April 7, 2026

Best Budgeting Apps 2025 (The Honest Breakdown)

Mint is dead. Here's an honest, no-affiliate-fluff comparison of the best budgeting apps in 2025 — including which ones are worth your time and which ones to skip.

Mint shut down in January 2024. And ever since then, whenever I ask my friends and family what budgeting tool they use, they almost always mention "I miss Mint!"

And sadly, most people I've spoken to have not found a replacement they are 100% satisfied with.

Here's an honest breakdown of what the major budgeting apps actually do, who they're for, and which one is worth your time in 2025.


Why This Is Hard to Research

The budgeting app space has an affiliate marketing problem.

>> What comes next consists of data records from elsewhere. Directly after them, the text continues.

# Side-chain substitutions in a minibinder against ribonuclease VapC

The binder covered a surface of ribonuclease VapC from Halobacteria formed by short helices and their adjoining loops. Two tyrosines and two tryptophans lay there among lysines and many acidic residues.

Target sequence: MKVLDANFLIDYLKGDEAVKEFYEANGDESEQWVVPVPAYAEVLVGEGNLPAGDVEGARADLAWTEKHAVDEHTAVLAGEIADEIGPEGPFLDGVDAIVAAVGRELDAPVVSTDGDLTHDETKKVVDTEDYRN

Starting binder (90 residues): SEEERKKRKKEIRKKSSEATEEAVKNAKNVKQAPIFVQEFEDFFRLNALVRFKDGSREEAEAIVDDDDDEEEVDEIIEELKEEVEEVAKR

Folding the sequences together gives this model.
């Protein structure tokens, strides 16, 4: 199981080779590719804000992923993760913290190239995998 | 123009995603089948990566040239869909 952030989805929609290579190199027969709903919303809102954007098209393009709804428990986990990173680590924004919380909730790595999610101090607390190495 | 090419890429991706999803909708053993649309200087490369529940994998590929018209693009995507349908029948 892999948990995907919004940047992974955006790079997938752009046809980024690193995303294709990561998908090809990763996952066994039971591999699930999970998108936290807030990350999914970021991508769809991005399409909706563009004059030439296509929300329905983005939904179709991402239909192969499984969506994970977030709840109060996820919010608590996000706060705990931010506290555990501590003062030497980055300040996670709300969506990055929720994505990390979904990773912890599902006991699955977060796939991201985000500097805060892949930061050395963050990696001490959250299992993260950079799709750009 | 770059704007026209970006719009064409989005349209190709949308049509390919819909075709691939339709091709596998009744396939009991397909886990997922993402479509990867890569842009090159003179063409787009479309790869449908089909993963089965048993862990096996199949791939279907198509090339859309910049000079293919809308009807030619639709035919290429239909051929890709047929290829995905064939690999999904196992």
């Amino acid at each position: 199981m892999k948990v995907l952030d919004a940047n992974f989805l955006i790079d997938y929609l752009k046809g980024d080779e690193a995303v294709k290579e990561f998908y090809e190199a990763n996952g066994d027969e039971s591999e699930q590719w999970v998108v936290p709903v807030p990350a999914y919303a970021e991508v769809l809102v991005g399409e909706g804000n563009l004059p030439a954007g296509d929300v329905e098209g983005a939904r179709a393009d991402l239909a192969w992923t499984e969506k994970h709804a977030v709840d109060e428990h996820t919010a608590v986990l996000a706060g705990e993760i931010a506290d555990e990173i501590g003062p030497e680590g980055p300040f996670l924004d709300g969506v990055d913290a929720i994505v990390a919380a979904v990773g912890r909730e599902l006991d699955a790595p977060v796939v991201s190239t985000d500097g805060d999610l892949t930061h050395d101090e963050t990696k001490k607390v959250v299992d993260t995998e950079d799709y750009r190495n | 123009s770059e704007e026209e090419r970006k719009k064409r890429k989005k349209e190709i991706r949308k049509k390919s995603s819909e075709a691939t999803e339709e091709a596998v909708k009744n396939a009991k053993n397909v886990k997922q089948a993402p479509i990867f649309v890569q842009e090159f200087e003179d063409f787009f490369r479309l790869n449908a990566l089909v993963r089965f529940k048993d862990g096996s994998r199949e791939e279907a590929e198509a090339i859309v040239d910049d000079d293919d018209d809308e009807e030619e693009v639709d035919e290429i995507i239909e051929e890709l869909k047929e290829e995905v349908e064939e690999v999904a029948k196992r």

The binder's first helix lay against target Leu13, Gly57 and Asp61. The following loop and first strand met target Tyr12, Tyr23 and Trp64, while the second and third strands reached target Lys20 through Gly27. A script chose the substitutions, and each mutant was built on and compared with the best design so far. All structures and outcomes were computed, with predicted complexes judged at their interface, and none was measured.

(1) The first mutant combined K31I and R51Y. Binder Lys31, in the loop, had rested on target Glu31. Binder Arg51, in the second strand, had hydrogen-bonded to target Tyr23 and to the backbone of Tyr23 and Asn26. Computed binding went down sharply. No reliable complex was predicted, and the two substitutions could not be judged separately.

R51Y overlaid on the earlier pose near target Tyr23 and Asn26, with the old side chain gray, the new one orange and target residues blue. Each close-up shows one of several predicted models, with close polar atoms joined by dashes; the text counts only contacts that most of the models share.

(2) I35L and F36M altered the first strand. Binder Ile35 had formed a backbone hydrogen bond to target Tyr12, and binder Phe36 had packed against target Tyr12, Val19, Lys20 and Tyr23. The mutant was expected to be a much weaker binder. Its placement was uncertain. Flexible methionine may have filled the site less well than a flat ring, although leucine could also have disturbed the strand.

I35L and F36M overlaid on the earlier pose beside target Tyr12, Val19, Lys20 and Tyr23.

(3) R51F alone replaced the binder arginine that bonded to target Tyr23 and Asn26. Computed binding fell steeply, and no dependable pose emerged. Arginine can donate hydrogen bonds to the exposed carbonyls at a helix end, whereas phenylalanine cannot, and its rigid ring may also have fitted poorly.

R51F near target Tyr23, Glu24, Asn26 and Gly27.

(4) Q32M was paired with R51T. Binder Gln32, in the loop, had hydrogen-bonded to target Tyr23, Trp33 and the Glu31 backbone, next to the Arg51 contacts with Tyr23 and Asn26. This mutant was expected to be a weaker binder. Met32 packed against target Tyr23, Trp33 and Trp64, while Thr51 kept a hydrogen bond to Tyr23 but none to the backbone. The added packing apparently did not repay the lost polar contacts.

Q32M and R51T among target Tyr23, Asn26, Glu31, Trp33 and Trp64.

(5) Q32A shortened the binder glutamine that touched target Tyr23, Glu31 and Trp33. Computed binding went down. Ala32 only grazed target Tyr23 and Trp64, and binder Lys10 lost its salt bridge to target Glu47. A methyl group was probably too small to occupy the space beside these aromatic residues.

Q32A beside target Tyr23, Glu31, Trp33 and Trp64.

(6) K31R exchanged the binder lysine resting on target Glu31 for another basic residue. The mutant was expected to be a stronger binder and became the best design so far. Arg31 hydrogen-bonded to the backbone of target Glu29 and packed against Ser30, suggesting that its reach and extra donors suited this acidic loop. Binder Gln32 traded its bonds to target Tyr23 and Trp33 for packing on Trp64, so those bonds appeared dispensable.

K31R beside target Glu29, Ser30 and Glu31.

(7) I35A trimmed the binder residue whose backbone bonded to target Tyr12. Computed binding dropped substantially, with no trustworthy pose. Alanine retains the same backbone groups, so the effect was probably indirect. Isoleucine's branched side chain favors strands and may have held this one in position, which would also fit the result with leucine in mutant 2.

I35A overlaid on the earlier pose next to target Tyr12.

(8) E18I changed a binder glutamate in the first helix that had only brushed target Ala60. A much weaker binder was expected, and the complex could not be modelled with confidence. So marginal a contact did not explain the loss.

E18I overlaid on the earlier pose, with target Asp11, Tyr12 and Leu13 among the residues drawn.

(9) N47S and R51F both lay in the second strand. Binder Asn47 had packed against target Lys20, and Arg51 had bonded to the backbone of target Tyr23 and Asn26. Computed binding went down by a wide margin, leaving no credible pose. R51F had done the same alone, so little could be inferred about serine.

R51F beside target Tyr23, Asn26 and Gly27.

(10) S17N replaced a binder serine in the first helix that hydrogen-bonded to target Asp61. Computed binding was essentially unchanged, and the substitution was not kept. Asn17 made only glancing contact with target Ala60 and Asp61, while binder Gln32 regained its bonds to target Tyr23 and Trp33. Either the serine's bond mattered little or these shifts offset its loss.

Most review articles rank tools by who pays the highest referral commission, not by which tool works best for the reader.

The Reddit threads are better — which is why "best budgeting apps reddit" gets 14,000+ searches a month. People are looking for recommendations from users, not sponsored listicles.

This post is neither. It's a direct comparison based on what these tools actually do.

Disclaimer: Yes, the Wealth Potion budgeting tool is included in the comparison. But our budgeting tool is free and significantly different from Mint. We'll cover that shortly.


The Contenders

YNAB (You Need a Budget)

Cost: $14.99/month or $99/year. 34-day free trial.

YNAB is built on a specific philosophy: zero-based budgeting, where every dollar gets a "job" at the start of each month. You don't just track where your money went — you plan where it's going before it goes there.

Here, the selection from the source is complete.